Churchill never stopped producing. When he woke, he sat up in bed, plugged a cigar in his mouth and began to dictate to one of the army of scribes that he had on staff at his Chartwell estate. When he needed a fact confirmed or an exact date chased down, a rarity because of his remarkable recall, he sent one of his staff of researchers into his vast family library pouring out of every orifice in his famous Chartwell study. This went on all day and into the night. He usually dismissed his staff around three in the morning. When in office, he often scheduled his obligations somewhere between his stream of consciousness dictations. Producing literature and journalism was a compulsion.
So what’s the point? Winston Churchill, long before he was the Winston Churchill of his June 4th speech, was a man who had something to say to the world. And he said it. He wasn’t always right. As the Lord of the Admiralty in World War I, he was the chief architect of one of the worst military failures in modern history at Gallipoli. His views and off-hand comments on Indian independence would likely have landed him apologetically resigning from today’s modern political landscape. One thing was consistent though. No matter where he was in his political career, stage of life or phase of conflict, Churchill viewed everything around him as an opportunity to express himself. This was one of the key ingredients in his resiliency. No matter how poorly received or even at times, absolutely wrong his point of view was on the last topic, it never silenced him when the next one opportunity to express himself came around. Twice during his political career, he changed parties after decades of establishment with the opposition. Churchill didn’t have a burning platform. He was a burning platform. So when the world hung in the balance and the forces of oppression stood poised to march unopposed across the globe, Churchill did what he always did. He spoke up. He spoke up against Chamberlain and his policy of appeasement. He spoke up against Hitler and recognized the lunacy of his Anti-Semetic rhetoric years before evidence of the Holocaust ever surfaced. He spoke up to FDR, urging him daily to end the policy of American isolation. As it had been for the fifty years preceding the crisis, Winston Churchill had something to say. And he said it.

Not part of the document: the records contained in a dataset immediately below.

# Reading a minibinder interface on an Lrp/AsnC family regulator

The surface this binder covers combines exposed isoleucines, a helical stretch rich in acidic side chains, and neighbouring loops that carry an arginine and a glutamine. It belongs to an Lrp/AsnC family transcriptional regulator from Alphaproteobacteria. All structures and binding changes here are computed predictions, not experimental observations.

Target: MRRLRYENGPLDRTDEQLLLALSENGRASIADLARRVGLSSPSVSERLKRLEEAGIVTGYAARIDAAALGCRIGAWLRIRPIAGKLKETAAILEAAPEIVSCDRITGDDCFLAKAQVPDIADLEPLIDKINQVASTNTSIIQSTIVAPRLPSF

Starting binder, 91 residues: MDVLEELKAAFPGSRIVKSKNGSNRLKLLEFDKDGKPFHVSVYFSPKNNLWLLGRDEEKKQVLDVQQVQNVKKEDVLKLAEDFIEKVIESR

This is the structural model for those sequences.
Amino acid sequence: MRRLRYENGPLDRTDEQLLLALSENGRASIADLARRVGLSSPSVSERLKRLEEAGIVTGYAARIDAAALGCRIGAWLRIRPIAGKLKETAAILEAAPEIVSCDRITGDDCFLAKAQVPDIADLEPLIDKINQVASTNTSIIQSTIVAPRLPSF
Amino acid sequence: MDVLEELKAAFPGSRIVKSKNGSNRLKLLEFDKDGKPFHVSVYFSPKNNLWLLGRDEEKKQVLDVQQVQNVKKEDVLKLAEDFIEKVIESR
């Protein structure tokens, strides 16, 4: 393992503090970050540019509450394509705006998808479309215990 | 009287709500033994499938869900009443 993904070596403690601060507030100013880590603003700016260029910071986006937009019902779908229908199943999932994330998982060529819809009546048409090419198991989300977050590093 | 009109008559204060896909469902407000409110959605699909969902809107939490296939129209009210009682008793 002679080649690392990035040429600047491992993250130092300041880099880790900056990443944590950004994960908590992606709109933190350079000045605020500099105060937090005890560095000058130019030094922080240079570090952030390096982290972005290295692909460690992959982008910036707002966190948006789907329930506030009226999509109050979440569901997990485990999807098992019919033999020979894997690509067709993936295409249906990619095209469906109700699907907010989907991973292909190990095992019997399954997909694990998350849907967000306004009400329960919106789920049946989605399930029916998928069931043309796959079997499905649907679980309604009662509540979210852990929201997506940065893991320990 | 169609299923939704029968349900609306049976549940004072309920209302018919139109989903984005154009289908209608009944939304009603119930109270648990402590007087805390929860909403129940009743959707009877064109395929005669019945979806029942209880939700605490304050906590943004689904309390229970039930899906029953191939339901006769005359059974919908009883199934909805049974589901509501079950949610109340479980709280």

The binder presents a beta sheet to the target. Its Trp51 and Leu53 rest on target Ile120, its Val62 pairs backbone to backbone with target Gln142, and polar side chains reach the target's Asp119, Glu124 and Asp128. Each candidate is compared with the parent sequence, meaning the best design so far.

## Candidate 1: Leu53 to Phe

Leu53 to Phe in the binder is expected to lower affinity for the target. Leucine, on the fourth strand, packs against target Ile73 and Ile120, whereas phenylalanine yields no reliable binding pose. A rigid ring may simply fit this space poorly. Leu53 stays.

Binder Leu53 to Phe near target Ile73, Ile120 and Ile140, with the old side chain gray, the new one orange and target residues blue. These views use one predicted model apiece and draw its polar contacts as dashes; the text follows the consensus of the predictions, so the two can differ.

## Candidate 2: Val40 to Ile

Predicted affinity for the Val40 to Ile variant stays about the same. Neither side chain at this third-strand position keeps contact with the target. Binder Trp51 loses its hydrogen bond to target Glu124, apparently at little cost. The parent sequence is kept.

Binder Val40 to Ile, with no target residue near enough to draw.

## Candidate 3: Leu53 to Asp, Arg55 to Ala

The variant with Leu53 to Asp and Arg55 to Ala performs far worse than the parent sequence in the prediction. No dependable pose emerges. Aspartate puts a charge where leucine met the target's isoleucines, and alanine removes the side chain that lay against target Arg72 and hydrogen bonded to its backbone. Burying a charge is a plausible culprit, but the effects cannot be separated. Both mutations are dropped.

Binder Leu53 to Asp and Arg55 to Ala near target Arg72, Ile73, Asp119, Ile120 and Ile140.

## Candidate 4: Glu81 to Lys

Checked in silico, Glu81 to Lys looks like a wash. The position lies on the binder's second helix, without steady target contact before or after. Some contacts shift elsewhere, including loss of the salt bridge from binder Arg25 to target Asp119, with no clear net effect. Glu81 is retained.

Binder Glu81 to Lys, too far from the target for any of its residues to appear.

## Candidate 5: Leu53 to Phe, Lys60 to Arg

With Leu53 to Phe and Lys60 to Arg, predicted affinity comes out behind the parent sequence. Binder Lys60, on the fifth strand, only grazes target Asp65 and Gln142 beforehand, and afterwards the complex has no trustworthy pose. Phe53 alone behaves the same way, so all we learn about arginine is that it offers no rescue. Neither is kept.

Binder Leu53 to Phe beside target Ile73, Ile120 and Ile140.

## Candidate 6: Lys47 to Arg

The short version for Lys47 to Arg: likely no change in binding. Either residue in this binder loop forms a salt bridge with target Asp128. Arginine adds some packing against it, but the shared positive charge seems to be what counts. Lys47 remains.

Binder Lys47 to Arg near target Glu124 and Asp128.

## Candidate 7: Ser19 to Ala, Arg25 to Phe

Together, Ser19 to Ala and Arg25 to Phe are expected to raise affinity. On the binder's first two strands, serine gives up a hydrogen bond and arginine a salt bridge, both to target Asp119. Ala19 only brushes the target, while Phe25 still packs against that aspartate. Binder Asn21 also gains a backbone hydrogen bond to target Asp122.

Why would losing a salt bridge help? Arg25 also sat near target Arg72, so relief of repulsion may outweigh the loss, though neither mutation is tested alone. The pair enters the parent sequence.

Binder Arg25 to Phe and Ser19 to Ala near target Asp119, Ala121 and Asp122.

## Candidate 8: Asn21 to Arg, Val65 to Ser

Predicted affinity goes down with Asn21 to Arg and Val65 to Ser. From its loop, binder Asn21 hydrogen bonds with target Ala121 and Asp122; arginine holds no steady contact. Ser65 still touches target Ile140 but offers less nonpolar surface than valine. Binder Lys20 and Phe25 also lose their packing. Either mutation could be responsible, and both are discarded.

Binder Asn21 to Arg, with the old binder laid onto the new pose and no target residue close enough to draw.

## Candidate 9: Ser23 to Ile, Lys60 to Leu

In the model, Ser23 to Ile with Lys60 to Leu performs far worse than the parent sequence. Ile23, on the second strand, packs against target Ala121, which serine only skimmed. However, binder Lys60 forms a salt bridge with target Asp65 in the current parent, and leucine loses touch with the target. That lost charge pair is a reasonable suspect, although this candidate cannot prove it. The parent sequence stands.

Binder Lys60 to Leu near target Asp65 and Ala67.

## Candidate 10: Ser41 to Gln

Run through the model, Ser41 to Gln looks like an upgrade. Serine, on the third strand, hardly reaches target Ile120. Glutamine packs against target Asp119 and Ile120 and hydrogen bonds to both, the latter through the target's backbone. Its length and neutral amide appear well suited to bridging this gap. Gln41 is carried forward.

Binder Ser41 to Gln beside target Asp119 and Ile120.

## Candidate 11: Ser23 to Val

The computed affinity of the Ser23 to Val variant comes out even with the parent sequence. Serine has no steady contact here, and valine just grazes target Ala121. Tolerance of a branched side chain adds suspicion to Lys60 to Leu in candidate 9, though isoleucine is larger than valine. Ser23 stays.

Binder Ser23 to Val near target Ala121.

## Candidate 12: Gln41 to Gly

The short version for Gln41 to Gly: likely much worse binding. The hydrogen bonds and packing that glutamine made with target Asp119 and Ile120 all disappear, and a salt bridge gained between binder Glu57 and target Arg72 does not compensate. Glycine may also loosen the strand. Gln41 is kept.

In the spirit of Churchill’s passion for expression, I’ve started this blog. Not because I aim to be a modern day Churchill. By that measure, I’m decades of political service and millions of words off the pace by this point in my life. I’ve started it because I too have something to say. It’s high time I got to work on saying it. The spirit of the blog is objectivity. In today’s information environment, it is becoming increasingly difficult to find facts, data and objective context to important events of our times. We’ve lost the signal in the noise. This is not a political blog. Its contents aim to be far too sensitive to circumstance and fact to be motivated by ideology. In the end, I hope to find the therapy Churchill found in creating the written word. For those of you who ever choose to spend any time here, I hope you enjoy.